Data provided ▸

--*--

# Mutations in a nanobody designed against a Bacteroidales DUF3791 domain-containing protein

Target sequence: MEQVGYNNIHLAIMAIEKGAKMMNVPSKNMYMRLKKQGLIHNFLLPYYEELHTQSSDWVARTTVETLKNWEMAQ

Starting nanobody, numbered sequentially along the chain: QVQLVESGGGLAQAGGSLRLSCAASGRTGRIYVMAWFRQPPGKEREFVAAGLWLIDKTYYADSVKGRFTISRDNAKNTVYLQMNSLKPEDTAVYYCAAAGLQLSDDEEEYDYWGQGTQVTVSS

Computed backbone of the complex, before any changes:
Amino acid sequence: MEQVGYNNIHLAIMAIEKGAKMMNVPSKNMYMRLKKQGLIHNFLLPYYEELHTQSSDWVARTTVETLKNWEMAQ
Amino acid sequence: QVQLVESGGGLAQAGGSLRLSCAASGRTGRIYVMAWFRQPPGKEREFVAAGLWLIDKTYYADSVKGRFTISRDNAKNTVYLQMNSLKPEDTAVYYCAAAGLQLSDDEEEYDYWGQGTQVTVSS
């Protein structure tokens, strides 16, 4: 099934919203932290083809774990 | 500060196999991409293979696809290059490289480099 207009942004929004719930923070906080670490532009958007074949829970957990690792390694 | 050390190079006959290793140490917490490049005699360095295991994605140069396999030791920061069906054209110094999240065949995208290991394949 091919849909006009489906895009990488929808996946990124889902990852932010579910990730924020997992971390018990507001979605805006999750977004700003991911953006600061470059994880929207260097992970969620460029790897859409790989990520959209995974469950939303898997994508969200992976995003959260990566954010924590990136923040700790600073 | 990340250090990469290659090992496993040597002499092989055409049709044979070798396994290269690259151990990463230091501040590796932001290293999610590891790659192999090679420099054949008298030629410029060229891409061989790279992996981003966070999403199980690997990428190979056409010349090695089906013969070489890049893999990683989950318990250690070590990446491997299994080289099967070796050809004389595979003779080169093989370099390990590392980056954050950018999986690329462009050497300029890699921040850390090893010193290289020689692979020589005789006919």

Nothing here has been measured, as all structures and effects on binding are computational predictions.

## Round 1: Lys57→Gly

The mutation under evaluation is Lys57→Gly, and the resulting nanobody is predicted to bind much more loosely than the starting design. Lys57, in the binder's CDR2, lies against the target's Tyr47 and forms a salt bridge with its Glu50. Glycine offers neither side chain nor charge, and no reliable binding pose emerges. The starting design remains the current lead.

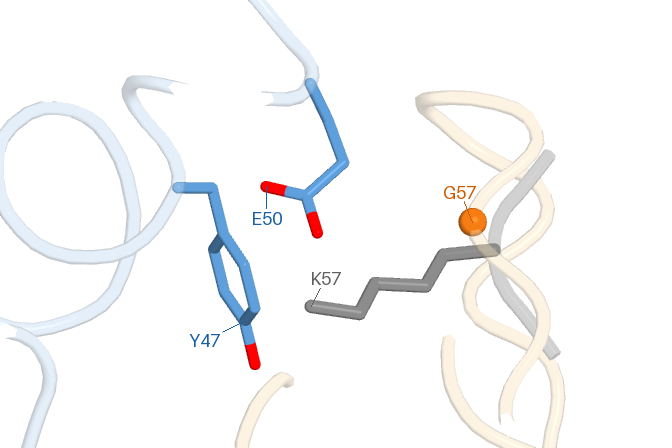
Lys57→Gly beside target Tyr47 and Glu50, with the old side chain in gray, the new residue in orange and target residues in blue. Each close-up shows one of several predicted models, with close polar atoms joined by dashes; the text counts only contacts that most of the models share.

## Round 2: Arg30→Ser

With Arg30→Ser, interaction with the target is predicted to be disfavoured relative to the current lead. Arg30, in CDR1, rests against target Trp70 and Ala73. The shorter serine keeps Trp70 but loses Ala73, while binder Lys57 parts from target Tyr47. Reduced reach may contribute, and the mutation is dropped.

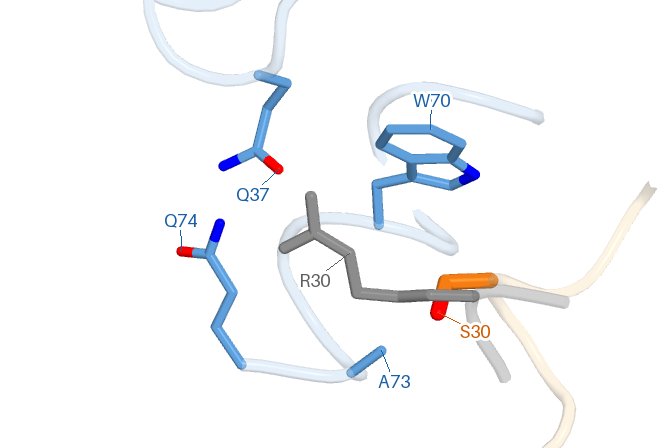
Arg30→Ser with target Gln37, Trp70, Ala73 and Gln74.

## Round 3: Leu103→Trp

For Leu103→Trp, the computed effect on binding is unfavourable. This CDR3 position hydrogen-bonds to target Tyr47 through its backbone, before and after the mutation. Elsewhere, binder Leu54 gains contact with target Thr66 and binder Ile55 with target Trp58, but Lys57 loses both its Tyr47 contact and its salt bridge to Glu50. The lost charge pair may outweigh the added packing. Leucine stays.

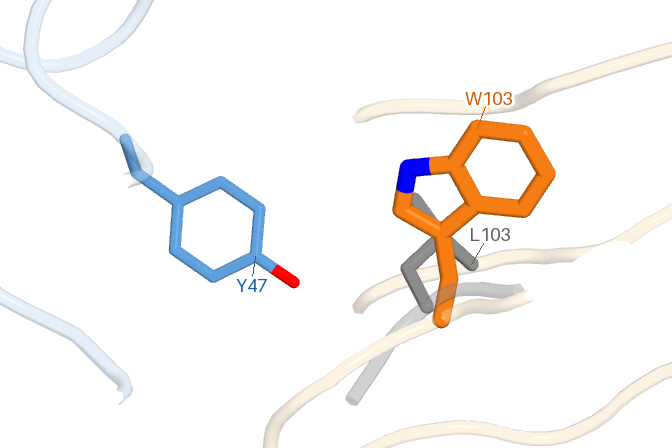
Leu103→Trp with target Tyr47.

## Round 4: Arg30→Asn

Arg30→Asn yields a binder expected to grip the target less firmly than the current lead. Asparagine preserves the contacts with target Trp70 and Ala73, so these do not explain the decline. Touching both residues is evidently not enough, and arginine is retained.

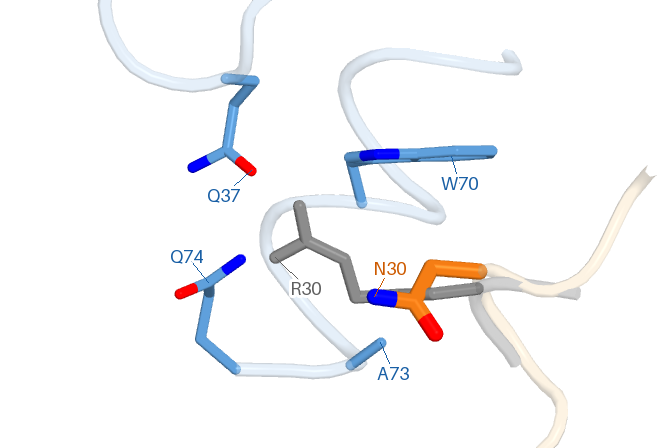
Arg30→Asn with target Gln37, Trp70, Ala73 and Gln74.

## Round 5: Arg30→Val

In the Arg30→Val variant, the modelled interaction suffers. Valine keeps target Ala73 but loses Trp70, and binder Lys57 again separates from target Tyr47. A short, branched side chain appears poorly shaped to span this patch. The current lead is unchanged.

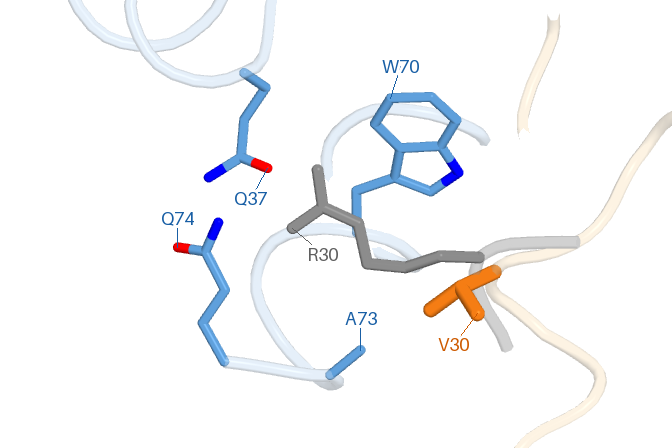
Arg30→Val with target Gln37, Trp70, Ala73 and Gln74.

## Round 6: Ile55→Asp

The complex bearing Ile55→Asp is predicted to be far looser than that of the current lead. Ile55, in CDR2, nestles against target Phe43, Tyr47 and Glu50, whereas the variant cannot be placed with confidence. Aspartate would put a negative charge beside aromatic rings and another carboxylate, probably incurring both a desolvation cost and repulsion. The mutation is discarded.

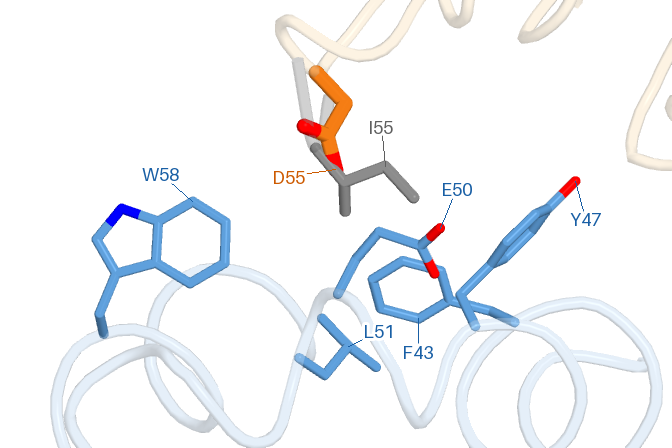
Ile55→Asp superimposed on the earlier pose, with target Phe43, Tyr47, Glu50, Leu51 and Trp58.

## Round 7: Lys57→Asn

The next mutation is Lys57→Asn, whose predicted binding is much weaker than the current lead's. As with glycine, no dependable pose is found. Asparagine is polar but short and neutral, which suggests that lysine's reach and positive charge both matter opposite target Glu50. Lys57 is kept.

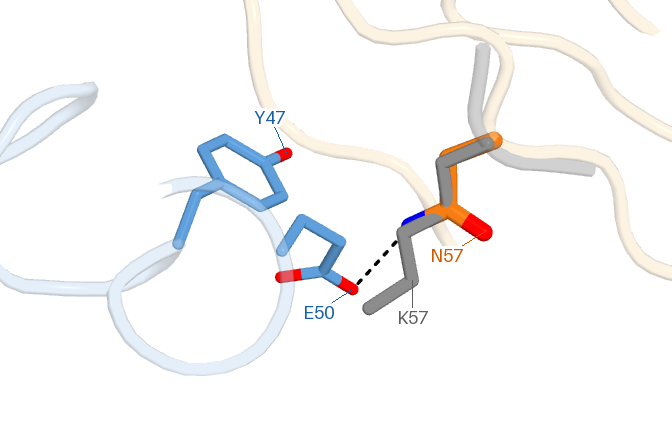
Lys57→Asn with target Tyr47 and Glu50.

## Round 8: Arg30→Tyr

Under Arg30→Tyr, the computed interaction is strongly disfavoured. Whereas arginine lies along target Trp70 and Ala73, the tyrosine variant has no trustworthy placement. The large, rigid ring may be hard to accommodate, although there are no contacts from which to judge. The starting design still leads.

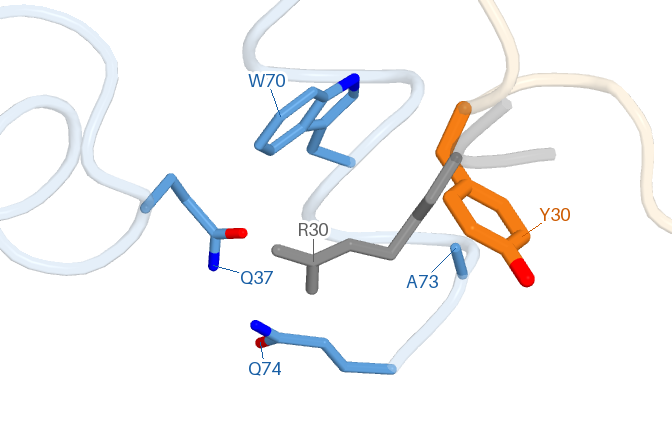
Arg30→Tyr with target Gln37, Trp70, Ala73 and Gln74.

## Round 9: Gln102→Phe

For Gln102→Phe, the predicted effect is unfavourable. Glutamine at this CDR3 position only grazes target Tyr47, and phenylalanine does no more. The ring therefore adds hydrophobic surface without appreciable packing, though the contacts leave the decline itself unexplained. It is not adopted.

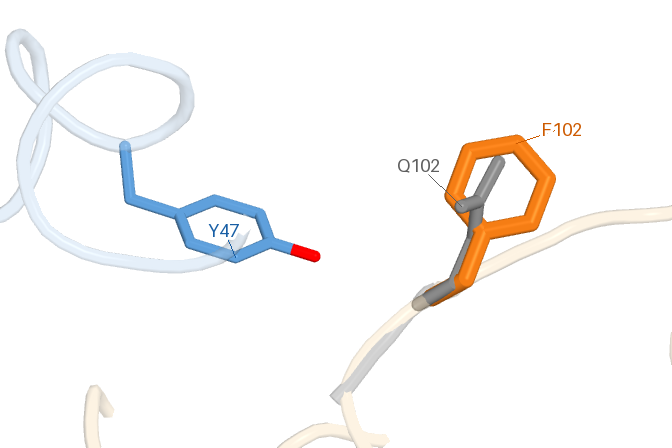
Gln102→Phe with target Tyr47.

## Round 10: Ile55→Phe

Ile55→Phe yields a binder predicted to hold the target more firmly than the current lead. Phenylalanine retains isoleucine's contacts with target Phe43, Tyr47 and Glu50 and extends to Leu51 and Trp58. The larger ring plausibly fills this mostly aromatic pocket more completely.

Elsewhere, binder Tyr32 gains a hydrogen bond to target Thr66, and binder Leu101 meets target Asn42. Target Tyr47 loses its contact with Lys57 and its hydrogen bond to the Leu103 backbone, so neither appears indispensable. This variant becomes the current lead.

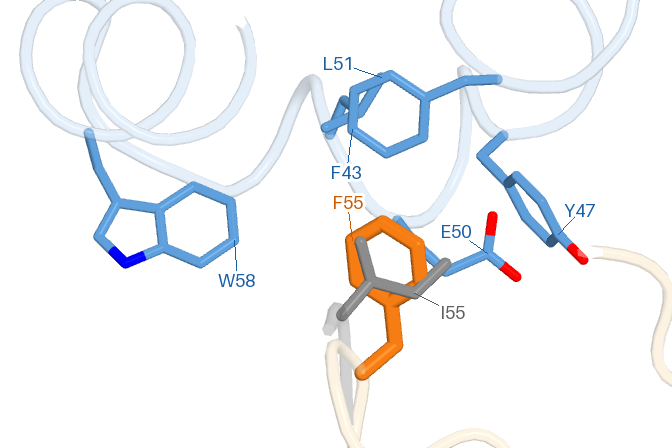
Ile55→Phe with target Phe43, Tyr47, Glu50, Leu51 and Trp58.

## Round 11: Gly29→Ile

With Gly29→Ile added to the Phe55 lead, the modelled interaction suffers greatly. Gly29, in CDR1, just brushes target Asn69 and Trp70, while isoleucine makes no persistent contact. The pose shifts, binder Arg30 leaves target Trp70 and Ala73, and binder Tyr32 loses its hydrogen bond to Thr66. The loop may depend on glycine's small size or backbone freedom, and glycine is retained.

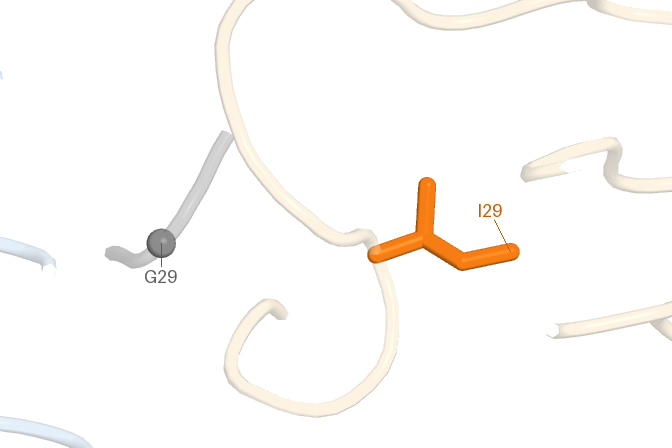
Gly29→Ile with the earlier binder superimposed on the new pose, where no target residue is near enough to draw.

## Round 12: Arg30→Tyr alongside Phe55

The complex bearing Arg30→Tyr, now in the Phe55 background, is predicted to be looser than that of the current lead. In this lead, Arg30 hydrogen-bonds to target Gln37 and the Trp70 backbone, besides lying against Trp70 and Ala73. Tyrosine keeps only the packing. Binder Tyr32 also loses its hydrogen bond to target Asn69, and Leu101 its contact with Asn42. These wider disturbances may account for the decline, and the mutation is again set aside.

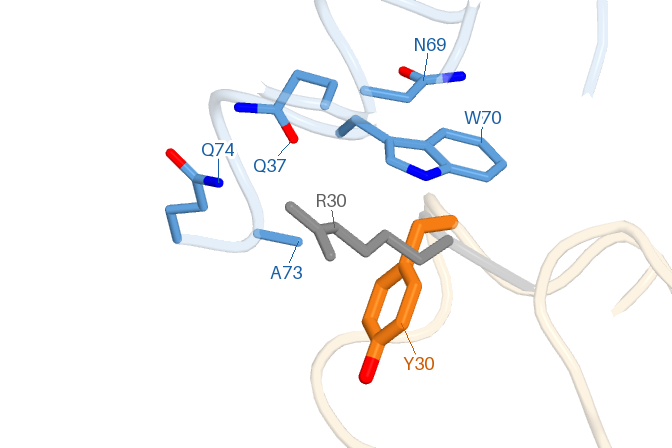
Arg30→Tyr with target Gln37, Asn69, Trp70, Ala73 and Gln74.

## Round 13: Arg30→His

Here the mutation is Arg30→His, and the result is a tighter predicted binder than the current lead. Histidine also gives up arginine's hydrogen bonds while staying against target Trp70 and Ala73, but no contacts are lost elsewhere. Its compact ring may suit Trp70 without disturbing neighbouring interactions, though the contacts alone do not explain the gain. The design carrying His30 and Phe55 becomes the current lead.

--*--

Exercise ▸
What is needed is an exact copy of all the data, with no images in it.

Written solution ▸
# Mutations in a nanobody designed against a Bacteroidales DUF3791 domain-containing protein

Target sequence: MEQVGYNNIHLAIMAIEKGAKMMNVPSKNMYMRLKKQGLIHNFLLPYYEELHTQSSDWVARTTVETLKNWEMAQ

Starting nanobody, numbered sequentially along the chain: QVQLVESGGGLAQAGGSLRLSCAASGRTGRIYVMAWFRQPPGKEREFVAAGLWLIDKTYYADSVKGRFTISRDNAKNTVYLQMNSLKPEDTAVYYCAAAGLQLSDDEEEYDYWGQGTQVTVSS

Computed backbone of the complex, before any changes:
Amino acid sequence: MEQVGYNNIHLAIMAIEKGAKMMNVPSKNMYMRLKKQGLIHNFLLPYYEELHTQSSDWVARTTVETLKNWEMAQ
Amino acid sequence: QVQLVESGGGLAQAGGSLRLSCAASGRTGRIYVMAWFRQPPGKEREFVAAGLWLIDKTYYADSVKGRFTISRDNAKNTVYLQMNSLKPEDTAVYYCAAAGLQLSDDEEEYDYWGQGTQVTVSS
């Protein structure tokens, strides 16, 4: 099934919203932290083809774990 | 500060196999991409293979696809290059490289480099 207009942004929004719930923070906080670490532009958007074949829970957990690792390694 | 050390190079006959290793140490917490490049005699360095295991994605140069396999030791920061069906054209110094999240065949995208290991394949 091919849909006009489906895009990488929808996946990124889902990852932010579910990730924020997992971390018990507001979605805006999750977004700003991911953006600061470059994880929207260097992970969620460029790897859409790989990520959209995974469950939303898997994508969200992976995003959260990566954010924590990136923040700790600073 | 990340250090990469290659090992496993040597002499092989055409049709044979070798396994290269690259151990990463230091501040590796932001290293999610590891790659192999090679420099054949008298030629410029060229891409061989790279992996981003966070999403199980690997990428190979056409010349090695089906013969070489890049893999990683989950318990250690070590990446491997299994080289099967070796050809004389595979003779080169093989370099390990590392980056954050950018999986690329462009050497300029890699921040850390090893010193290289020689692979020589005789006919």

Nothing here has been measured, as all structures and effects on binding are computational predictions.

## Round 1: Lys57→Gly

The mutation under evaluation is Lys57→Gly, and the resulting nanobody is predicted to bind much more loosely than the starting design. Lys57, in the binder's CDR2, lies against the target's Tyr47 and forms a salt bridge with its Glu50. Glycine offers neither side chain nor charge, and no reliable binding pose emerges. The starting design remains the current lead.

Lys57→Gly beside target Tyr47 and Glu50, with the old side chain in gray, the new residue in orange and target residues in blue. Each close-up shows one of several predicted models, with close polar atoms joined by dashes; the text counts only contacts that most of the models share.

## Round 2: Arg30→Ser

With Arg30→Ser, interaction with the target is predicted to be disfavoured relative to the current lead. Arg30, in CDR1, rests against target Trp70 and Ala73. The shorter serine keeps Trp70 but loses Ala73, while binder Lys57 parts from target Tyr47. Reduced reach may contribute, and the mutation is dropped.

Arg30→Ser with target Gln37, Trp70, Ala73 and Gln74.

## Round 3: Leu103→Trp

For Leu103→Trp, the computed effect on binding is unfavourable. This CDR3 position hydrogen-bonds to target Tyr47 through its backbone, before and after the mutation. Elsewhere, binder Leu54 gains contact with target Thr66 and binder Ile55 with target Trp58, but Lys57 loses both its Tyr47 contact and its salt bridge to Glu50. The lost charge pair may outweigh the added packing. Leucine stays.

Leu103→Trp with target Tyr47.

## Round 4: Arg30→Asn

Arg30→Asn yields a binder expected to grip the target less firmly than the current lead. Asparagine preserves the contacts with target Trp70 and Ala73, so these do not explain the decline. Touching both residues is evidently not enough, and arginine is retained.

Arg30→Asn with target Gln37, Trp70, Ala73 and Gln74.

## Round 5: Arg30→Val

In the Arg30→Val variant, the modelled interaction suffers. Valine keeps target Ala73 but loses Trp70, and binder Lys57 again separates from target Tyr47. A short, branched side chain appears poorly shaped to span this patch. The current lead is unchanged.

Arg30→Val with target Gln37, Trp70, Ala73 and Gln74.

## Round 6: Ile55→Asp

The complex bearing Ile55→Asp is predicted to be far looser than that of the current lead. Ile55, in CDR2, nestles against target Phe43, Tyr47 and Glu50, whereas the variant cannot be placed with confidence. Aspartate would put a negative charge beside aromatic rings and another carboxylate, probably incurring both a desolvation cost and repulsion. The mutation is discarded.

Ile55→Asp superimposed on the earlier pose, with target Phe43, Tyr47, Glu50, Leu51 and Trp58.

## Round 7: Lys57→Asn

The next mutation is Lys57→Asn, whose predicted binding is much weaker than the current lead's. As with glycine, no dependable pose is found. Asparagine is polar but short and neutral, which suggests that lysine's reach and positive charge both matter opposite target Glu50. Lys57 is kept.

Lys57→Asn with target Tyr47 and Glu50.

## Round 8: Arg30→Tyr

Under Arg30→Tyr, the computed interaction is strongly disfavoured. Whereas arginine lies along target Trp70 and Ala73, the tyrosine variant has no trustworthy placement. The large, rigid ring may be hard to accommodate, although there are no contacts from which to judge. The starting design still leads.

Arg30→Tyr with target Gln37, Trp70, Ala73 and Gln74.

## Round 9: Gln102→Phe

For Gln102→Phe, the predicted effect is unfavourable. Glutamine at this CDR3 position only grazes target Tyr47, and phenylalanine does no more. The ring therefore adds hydrophobic surface without appreciable packing, though the contacts leave the decline itself unexplained. It is not adopted.

Gln102→Phe with target Tyr47.

## Round 10: Ile55→Phe

Ile55→Phe yields a binder predicted to hold the target more firmly than the current lead. Phenylalanine retains isoleucine's contacts with target Phe43, Tyr47 and Glu50 and extends to Leu51 and Trp58. The larger ring plausibly fills this mostly aromatic pocket more completely.

Elsewhere, binder Tyr32 gains a hydrogen bond to target Thr66, and binder Leu101 meets target Asn42. Target Tyr47 loses its contact with Lys57 and its hydrogen bond to the Leu103 backbone, so neither appears indispensable. This variant becomes the current lead.

Ile55→Phe with target Phe43, Tyr47, Glu50, Leu51 and Trp58.

## Round 11: Gly29→Ile

With Gly29→Ile added to the Phe55 lead, the modelled interaction suffers greatly. Gly29, in CDR1, just brushes target Asn69 and Trp70, while isoleucine makes no persistent contact. The pose shifts, binder Arg30 leaves target Trp70 and Ala73, and binder Tyr32 loses its hydrogen bond to Thr66. The loop may depend on glycine's small size or backbone freedom, and glycine is retained.

Gly29→Ile with the earlier binder superimposed on the new pose, where no target residue is near enough to draw.

## Round 12: Arg30→Tyr alongside Phe55

The complex bearing Arg30→Tyr, now in the Phe55 background, is predicted to be looser than that of the current lead. In this lead, Arg30 hydrogen-bonds to target Gln37 and the Trp70 backbone, besides lying against Trp70 and Ala73. Tyrosine keeps only the packing. Binder Tyr32 also loses its hydrogen bond to target Asn69, and Leu101 its contact with Asn42. These wider disturbances may account for the decline, and the mutation is again set aside.

Arg30→Tyr with target Gln37, Asn69, Trp70, Ala73 and Gln74.

## Round 13: Arg30→His

Here the mutation is Arg30→His, and the result is a tighter predicted binder than the current lead. Histidine also gives up arginine's hydrogen bonds while staying against target Trp70 and Ala73, but no contacts are lost elsewhere. Its compact ring may suit Trp70 without disturbing neighbouring interactions, though the contacts alone do not explain the gain. The design carrying His30 and Phe55 becomes the current lead.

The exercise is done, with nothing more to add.